Stored data
----------------------------------------

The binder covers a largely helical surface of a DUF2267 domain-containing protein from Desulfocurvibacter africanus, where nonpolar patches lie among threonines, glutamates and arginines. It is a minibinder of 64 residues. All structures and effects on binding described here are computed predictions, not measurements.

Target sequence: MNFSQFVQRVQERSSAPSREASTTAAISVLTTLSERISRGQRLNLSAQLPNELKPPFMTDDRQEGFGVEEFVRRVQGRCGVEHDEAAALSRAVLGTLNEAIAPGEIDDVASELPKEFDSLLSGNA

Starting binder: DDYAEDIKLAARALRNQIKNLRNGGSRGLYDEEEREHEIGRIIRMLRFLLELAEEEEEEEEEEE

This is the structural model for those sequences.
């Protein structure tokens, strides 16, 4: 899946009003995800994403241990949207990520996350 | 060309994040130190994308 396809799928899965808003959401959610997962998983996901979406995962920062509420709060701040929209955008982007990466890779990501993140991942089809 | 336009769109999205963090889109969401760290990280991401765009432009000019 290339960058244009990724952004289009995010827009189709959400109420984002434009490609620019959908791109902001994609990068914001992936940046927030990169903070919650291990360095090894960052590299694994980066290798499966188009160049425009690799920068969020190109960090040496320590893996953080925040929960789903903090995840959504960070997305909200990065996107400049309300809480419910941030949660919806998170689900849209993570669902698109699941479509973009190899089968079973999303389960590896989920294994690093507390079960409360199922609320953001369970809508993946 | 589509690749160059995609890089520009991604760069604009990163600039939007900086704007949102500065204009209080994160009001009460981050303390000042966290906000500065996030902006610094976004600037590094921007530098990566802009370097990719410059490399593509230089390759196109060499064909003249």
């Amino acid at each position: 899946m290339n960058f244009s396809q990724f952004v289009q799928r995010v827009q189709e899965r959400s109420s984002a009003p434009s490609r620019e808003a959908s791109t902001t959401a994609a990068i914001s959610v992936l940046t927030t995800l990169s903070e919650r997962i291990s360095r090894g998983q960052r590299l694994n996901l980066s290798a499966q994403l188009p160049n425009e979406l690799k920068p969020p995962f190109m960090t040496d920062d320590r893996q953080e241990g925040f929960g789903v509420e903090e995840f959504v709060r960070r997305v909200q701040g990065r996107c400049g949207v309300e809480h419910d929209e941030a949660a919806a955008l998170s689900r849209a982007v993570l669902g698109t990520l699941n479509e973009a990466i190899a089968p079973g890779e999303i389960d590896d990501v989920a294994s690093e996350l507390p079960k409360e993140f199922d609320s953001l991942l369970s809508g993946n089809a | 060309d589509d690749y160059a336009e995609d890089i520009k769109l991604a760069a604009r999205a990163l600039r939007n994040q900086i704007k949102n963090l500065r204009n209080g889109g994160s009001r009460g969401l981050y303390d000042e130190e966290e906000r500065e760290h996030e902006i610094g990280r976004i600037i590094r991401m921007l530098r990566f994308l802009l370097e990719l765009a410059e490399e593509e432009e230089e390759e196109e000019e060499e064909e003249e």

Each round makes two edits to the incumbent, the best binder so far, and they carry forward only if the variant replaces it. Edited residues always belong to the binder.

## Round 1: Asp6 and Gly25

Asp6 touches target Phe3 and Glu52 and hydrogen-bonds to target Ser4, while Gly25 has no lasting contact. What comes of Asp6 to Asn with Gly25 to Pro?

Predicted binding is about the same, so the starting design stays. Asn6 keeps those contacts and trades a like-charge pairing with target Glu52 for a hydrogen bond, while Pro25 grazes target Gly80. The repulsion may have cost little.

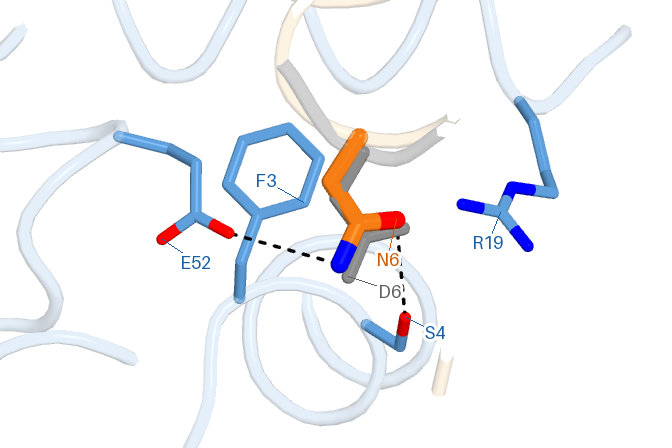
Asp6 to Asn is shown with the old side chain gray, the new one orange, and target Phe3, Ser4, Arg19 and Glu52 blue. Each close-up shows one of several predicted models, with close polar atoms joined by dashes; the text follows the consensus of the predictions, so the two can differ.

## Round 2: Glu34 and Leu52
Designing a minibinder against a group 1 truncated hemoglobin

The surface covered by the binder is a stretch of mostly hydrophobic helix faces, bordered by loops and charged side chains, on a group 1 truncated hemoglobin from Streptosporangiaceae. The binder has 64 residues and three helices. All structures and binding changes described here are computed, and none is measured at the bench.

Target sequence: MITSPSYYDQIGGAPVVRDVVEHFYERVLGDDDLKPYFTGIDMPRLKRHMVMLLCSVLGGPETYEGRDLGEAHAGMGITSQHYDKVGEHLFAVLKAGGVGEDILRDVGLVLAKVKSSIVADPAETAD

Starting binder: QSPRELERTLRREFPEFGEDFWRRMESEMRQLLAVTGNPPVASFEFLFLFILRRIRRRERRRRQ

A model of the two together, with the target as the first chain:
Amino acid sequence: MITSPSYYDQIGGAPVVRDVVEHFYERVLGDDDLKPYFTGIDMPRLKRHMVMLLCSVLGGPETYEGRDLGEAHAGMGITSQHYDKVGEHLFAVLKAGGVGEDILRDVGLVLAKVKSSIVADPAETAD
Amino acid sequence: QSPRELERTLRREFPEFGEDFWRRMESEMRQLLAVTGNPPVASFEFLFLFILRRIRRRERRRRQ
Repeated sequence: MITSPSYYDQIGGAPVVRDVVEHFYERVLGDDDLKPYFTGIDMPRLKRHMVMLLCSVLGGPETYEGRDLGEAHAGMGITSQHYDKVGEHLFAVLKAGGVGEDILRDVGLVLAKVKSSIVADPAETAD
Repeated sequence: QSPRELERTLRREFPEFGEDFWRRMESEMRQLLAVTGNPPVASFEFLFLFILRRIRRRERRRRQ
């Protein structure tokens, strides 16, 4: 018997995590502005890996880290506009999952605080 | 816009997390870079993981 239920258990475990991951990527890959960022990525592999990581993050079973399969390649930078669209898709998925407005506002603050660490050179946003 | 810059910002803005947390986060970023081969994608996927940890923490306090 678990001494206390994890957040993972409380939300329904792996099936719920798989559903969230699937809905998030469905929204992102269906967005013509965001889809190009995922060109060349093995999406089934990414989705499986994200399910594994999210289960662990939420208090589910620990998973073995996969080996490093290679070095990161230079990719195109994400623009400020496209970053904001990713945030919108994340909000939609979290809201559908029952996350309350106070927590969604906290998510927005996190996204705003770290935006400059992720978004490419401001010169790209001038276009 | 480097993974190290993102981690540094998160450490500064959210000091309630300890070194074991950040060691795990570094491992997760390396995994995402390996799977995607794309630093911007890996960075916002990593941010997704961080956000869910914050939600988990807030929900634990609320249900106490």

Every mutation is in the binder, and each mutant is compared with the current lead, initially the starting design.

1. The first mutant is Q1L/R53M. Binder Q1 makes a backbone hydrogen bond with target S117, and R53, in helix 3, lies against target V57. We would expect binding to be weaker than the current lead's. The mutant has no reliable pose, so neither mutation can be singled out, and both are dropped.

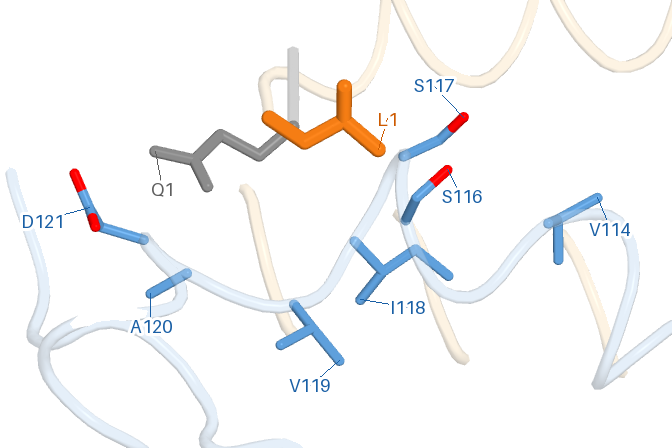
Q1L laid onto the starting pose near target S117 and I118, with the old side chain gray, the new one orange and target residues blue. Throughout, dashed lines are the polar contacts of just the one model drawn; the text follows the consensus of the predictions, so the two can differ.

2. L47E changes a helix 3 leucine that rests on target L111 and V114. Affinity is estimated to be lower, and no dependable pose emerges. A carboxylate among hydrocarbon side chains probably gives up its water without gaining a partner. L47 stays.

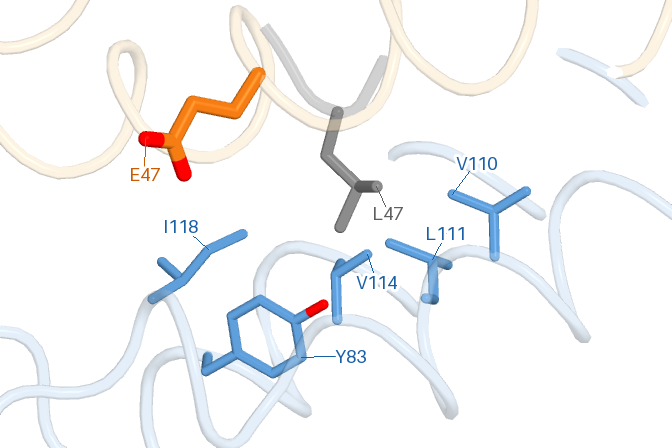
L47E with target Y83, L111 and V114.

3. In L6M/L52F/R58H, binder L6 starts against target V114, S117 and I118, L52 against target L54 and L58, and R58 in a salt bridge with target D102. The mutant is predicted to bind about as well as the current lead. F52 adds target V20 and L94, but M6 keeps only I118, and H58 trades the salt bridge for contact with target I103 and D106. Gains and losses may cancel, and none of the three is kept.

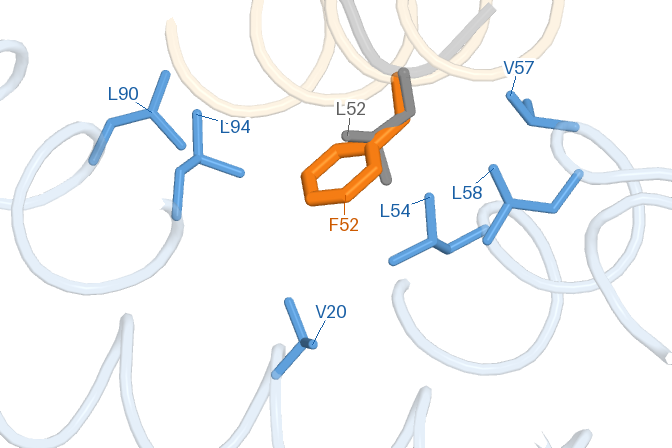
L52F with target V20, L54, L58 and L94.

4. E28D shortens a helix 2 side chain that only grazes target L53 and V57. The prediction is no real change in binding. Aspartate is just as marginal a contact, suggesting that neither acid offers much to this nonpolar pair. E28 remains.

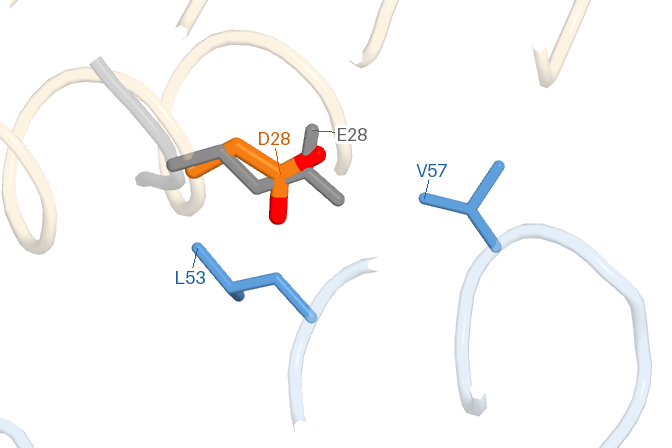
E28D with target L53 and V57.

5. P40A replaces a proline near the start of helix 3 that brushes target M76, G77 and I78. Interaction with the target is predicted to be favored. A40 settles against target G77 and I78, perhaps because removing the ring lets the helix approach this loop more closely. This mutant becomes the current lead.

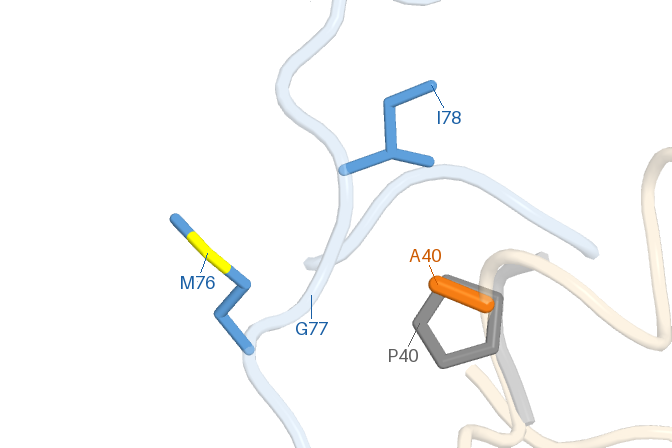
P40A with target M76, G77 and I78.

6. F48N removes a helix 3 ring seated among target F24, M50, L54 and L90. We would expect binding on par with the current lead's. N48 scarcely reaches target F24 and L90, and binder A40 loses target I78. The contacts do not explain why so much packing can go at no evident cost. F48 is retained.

----------------------------------------

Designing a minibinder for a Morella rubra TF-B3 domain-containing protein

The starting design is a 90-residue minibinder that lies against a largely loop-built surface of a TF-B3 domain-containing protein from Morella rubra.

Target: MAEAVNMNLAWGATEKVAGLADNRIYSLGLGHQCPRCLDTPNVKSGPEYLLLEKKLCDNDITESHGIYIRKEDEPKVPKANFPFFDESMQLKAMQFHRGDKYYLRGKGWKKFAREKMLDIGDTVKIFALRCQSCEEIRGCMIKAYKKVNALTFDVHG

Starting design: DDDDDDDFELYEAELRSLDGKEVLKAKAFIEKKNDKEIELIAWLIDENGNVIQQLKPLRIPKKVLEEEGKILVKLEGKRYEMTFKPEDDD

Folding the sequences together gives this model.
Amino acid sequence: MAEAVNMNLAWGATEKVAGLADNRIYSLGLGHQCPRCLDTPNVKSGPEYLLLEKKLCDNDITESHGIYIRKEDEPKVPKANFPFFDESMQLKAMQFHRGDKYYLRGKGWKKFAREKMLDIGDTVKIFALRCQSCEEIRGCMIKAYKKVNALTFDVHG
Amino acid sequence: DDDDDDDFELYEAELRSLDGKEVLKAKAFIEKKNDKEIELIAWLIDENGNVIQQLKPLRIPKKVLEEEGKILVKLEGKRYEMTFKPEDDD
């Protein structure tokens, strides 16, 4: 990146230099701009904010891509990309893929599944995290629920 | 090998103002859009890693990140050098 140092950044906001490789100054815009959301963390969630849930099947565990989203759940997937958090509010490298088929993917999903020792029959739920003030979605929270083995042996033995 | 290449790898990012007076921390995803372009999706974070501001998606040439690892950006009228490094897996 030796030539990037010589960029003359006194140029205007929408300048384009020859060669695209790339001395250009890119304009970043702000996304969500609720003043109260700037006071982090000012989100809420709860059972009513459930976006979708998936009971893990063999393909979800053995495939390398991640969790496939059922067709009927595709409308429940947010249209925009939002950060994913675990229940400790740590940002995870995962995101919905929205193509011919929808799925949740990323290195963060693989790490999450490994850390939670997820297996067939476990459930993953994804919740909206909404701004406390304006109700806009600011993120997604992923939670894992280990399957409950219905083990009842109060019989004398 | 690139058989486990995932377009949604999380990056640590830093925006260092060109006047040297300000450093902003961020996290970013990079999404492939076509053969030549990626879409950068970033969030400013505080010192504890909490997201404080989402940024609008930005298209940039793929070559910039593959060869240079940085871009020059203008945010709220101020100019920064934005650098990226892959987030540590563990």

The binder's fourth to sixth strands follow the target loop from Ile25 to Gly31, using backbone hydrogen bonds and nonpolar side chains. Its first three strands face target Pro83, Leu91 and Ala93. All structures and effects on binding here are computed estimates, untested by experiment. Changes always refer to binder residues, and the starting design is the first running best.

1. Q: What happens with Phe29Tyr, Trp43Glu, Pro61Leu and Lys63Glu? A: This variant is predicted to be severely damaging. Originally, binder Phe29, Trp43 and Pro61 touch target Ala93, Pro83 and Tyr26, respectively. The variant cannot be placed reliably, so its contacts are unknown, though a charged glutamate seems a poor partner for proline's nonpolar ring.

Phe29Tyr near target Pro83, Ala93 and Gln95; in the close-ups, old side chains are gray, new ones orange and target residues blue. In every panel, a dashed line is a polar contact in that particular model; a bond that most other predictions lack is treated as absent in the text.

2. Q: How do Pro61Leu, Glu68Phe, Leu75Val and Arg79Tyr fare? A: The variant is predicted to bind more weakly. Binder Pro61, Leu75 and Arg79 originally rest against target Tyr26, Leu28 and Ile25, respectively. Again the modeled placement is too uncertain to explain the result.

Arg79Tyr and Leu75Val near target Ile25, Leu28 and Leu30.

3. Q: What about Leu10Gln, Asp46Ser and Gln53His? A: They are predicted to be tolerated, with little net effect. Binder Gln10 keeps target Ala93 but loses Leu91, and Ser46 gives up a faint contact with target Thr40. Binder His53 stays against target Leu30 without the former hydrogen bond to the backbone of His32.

----------------------------------------

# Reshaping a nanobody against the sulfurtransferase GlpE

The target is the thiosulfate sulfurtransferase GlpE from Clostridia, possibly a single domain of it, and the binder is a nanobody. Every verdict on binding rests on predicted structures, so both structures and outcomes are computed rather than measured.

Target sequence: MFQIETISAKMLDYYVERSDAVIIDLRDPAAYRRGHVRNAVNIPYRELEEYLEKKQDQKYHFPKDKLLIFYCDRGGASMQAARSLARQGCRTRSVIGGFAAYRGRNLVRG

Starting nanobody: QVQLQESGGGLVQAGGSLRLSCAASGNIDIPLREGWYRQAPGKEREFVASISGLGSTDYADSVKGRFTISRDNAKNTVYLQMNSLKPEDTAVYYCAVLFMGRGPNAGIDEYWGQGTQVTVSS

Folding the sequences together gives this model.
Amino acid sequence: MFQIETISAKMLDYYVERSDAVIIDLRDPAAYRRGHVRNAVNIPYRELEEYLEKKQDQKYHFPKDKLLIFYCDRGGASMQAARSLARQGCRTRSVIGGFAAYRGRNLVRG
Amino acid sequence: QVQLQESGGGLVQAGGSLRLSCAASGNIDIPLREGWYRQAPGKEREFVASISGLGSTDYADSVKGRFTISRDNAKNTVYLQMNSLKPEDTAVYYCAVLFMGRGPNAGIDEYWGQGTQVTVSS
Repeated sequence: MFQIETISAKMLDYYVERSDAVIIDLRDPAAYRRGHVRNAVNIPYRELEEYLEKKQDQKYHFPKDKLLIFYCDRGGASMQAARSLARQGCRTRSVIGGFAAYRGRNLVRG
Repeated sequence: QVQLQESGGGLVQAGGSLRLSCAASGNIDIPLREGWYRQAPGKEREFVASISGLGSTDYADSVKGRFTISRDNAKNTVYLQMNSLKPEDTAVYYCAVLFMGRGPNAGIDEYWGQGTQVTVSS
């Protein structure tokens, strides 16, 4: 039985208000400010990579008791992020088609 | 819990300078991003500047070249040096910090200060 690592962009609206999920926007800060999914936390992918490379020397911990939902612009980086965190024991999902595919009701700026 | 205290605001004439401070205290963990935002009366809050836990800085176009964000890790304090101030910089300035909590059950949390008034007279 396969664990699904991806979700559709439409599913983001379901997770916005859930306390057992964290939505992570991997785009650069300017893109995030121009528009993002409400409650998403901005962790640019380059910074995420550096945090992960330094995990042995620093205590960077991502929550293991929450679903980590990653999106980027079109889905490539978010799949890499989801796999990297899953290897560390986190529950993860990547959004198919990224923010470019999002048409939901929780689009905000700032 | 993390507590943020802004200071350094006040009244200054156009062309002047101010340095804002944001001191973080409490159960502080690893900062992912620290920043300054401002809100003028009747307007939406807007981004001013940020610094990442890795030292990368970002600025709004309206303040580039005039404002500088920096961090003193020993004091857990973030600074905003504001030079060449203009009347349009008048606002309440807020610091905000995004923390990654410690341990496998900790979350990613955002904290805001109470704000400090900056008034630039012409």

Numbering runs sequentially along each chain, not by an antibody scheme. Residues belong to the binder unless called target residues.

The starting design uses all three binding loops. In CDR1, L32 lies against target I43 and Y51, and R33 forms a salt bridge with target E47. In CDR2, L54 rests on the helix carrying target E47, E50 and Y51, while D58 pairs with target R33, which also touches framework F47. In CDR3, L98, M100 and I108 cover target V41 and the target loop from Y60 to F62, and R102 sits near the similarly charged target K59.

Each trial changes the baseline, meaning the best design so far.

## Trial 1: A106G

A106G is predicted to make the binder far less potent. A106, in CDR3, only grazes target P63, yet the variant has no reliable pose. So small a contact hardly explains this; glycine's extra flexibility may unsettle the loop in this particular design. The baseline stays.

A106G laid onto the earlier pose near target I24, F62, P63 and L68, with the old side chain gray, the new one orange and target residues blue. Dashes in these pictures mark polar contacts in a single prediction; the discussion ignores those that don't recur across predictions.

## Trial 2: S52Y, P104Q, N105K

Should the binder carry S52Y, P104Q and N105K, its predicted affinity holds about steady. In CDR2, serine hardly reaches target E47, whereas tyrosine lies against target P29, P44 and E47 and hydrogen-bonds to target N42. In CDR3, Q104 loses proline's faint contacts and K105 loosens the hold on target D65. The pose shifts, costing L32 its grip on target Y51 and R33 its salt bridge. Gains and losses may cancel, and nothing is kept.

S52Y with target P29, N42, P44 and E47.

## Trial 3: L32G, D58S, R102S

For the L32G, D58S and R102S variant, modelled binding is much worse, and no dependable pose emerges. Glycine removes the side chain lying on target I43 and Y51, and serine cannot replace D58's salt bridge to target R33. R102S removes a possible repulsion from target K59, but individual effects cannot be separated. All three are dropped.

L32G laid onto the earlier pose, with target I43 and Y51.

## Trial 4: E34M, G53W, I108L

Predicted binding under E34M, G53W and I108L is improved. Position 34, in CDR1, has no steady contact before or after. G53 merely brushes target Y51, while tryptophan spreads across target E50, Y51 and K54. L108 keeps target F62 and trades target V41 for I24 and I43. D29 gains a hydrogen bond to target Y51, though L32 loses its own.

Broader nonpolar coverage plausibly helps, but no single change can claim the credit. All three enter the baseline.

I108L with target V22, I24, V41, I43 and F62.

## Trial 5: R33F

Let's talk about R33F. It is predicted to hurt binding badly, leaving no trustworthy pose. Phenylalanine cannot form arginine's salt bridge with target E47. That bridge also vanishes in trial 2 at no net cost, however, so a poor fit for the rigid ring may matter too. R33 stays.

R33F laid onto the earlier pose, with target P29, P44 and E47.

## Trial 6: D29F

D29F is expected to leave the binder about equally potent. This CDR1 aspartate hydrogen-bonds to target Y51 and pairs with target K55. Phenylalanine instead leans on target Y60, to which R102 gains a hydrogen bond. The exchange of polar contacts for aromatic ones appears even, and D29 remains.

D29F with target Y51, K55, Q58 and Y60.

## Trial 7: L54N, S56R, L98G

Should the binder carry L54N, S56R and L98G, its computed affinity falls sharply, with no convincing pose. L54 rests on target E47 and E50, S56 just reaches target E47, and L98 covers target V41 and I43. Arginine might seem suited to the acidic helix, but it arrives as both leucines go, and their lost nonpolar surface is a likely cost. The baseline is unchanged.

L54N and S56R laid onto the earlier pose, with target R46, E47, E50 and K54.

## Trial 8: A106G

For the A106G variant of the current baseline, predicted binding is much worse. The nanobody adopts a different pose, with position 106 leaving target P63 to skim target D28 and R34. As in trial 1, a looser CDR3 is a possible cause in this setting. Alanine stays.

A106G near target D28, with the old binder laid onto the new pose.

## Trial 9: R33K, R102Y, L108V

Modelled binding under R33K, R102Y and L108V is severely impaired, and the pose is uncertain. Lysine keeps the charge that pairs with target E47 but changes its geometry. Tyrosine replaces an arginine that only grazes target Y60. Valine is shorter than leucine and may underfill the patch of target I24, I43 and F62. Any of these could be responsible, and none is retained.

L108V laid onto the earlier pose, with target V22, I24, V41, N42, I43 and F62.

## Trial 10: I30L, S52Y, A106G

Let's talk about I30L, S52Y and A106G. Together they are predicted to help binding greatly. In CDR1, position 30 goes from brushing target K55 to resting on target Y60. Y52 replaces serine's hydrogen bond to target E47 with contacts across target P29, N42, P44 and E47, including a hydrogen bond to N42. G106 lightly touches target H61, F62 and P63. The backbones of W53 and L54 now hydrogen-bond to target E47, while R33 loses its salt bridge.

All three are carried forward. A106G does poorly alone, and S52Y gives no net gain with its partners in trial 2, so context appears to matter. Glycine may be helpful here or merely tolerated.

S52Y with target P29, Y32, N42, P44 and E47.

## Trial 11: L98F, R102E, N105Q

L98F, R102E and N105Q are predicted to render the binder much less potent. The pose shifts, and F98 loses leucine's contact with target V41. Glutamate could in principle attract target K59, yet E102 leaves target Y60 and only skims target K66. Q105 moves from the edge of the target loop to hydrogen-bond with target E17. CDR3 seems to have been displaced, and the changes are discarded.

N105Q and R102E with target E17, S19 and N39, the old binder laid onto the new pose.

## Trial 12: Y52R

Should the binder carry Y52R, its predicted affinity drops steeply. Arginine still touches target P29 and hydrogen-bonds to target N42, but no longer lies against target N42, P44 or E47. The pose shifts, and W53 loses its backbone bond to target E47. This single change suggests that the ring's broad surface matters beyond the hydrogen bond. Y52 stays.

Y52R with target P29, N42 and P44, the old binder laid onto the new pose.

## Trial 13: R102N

----------------------------------------

_Exercise:_
Only the lines above from the line containing "D29F with target Y51, K55, Q58 and Y60." through the line containing "Should the binder carry L54N, S56R" should be retyped, exactly and with both ends included.

_Result of this exercise:_
D29F with target Y51, K55, Q58 and Y60.

## Trial 7: L54N, S56R, L98G

Should the binder carry L54N, S56R and L98G, its computed affinity falls sharply, with no convincing pose. L54 rests on target E47 and E50, S56 just reaches target E47, and L98 covers target V41 and I43. Arginine might seem suited to the acidic helix, but it arrives as both leucines go, and their lost nonpolar surface is a likely cost. The baseline is unchanged.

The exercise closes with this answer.